**TASK DIRECTIONS:**
Starting at the line that contains "Interviewer: What happens with S27D/S30M?" and stopping after the line that contains "Interviewer: And I31R/L102P?", transcribe the listing below exactly; do not include any pictures.
----- EXCERPTED DATA
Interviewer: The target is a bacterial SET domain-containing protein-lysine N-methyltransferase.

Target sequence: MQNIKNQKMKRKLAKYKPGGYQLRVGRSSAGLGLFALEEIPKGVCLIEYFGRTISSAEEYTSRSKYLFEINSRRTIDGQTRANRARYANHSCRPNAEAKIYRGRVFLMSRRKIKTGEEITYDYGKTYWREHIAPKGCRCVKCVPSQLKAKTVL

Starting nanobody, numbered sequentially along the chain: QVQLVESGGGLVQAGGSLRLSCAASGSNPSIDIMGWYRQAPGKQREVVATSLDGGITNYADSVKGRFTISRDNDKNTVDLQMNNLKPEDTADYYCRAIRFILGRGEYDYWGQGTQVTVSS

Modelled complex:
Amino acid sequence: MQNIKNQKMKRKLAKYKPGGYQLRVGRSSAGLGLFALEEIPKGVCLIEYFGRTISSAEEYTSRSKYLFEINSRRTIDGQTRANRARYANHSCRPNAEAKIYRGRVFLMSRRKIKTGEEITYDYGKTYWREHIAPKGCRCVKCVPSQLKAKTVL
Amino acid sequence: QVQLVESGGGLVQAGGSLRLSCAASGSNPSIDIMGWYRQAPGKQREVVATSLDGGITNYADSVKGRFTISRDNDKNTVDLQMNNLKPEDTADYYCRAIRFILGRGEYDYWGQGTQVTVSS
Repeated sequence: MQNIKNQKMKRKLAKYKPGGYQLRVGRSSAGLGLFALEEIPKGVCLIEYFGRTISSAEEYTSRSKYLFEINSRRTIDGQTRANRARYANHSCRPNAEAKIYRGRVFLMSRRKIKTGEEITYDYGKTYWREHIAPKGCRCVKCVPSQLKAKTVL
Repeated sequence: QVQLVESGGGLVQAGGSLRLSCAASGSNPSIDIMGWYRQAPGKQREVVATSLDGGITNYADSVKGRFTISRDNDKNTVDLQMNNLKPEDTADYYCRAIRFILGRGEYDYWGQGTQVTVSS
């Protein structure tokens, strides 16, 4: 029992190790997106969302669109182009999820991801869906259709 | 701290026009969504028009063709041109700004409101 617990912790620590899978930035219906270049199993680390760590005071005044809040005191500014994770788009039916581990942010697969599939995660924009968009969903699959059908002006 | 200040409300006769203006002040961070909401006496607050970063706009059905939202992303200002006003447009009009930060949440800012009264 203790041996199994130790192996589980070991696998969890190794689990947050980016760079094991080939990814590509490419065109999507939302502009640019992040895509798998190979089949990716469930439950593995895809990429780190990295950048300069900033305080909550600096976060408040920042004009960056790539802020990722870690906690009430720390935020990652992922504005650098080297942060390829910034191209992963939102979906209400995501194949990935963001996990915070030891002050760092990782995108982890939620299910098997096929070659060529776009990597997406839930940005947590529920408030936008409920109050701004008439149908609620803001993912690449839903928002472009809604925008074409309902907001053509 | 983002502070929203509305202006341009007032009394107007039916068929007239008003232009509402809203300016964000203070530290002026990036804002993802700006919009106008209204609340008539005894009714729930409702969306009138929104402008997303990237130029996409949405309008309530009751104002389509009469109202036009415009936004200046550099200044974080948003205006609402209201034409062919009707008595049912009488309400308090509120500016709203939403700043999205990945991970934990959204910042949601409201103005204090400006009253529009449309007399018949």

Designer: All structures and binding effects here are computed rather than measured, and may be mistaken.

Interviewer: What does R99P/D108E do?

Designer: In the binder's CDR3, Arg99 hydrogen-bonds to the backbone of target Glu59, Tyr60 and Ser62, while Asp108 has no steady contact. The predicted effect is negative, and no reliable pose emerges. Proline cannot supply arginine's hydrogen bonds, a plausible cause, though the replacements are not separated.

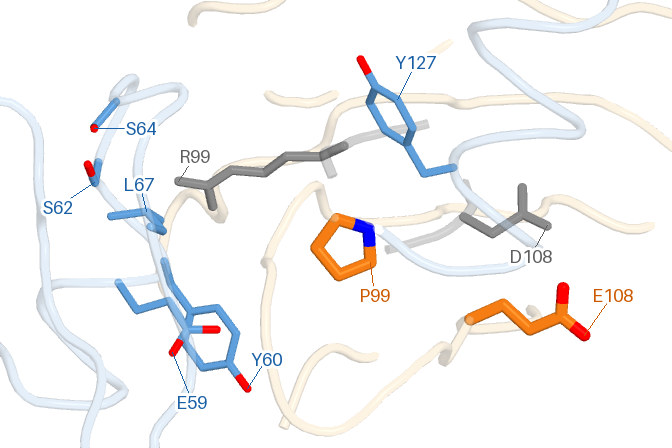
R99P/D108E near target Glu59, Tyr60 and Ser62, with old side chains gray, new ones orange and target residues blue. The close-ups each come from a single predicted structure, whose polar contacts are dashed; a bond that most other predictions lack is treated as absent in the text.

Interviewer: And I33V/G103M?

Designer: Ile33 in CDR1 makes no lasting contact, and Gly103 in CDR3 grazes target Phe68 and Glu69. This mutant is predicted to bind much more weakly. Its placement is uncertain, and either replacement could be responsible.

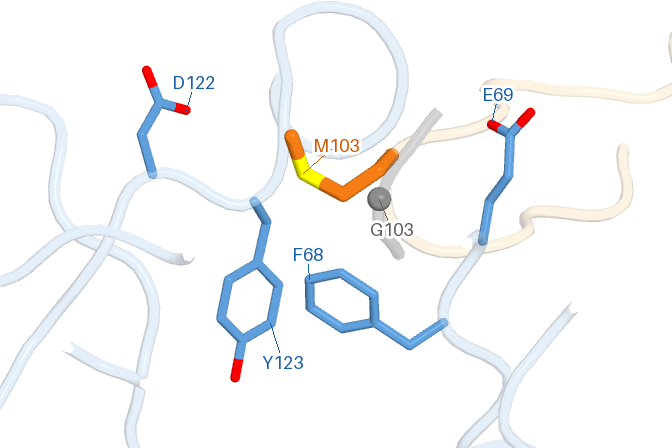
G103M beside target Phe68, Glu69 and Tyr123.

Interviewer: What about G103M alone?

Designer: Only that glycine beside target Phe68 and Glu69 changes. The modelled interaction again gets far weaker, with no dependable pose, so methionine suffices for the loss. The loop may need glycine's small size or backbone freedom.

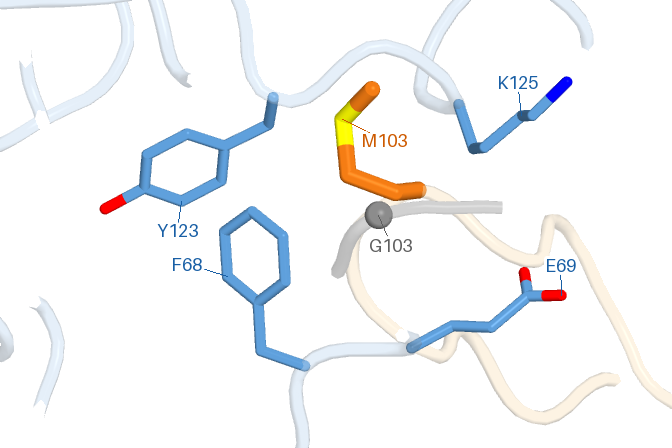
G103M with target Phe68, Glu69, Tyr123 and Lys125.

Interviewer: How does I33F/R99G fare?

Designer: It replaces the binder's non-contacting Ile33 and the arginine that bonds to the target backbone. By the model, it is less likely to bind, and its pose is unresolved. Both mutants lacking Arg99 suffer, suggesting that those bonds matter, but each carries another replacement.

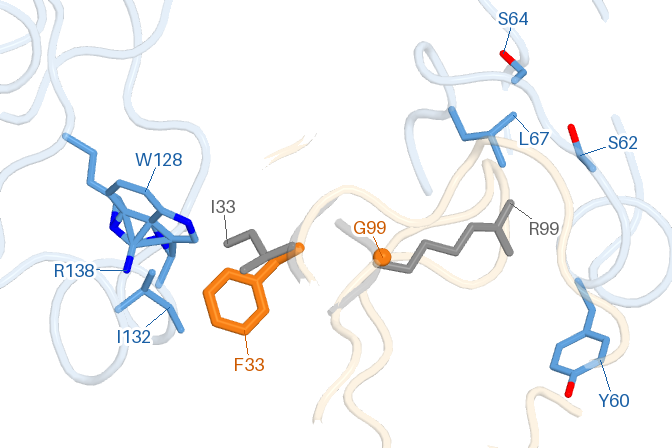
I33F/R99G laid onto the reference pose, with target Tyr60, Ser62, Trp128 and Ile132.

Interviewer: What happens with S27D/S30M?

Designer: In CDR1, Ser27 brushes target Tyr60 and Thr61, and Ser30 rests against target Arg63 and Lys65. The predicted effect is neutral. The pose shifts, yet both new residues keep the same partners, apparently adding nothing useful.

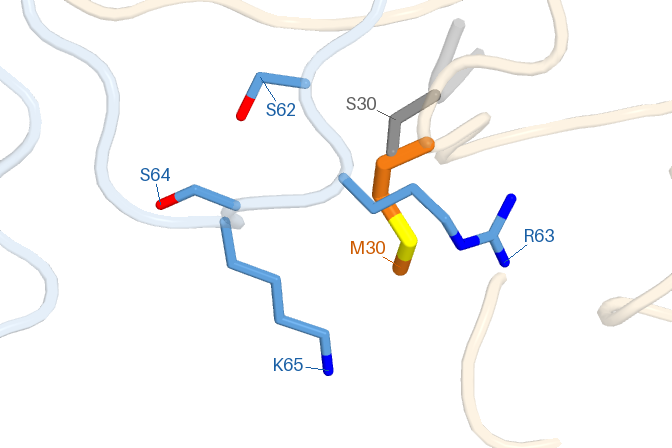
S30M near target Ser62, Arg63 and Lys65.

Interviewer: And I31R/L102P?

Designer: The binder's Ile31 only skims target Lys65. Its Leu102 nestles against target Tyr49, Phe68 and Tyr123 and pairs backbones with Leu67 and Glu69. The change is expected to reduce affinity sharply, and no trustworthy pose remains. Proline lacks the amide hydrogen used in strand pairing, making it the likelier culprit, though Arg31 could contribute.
----------
**PROBLEM SOLUTION:**
Interviewer: What happens with S27D/S30M?

Designer: In CDR1, Ser27 brushes target Tyr60 and Thr61, and Ser30 rests against target Arg63 and Lys65. The predicted effect is neutral. The pose shifts, yet both new residues keep the same partners, apparently adding nothing useful.

S30M near target Ser62, Arg63 and Lys65.

Interviewer: And I31R/L102P?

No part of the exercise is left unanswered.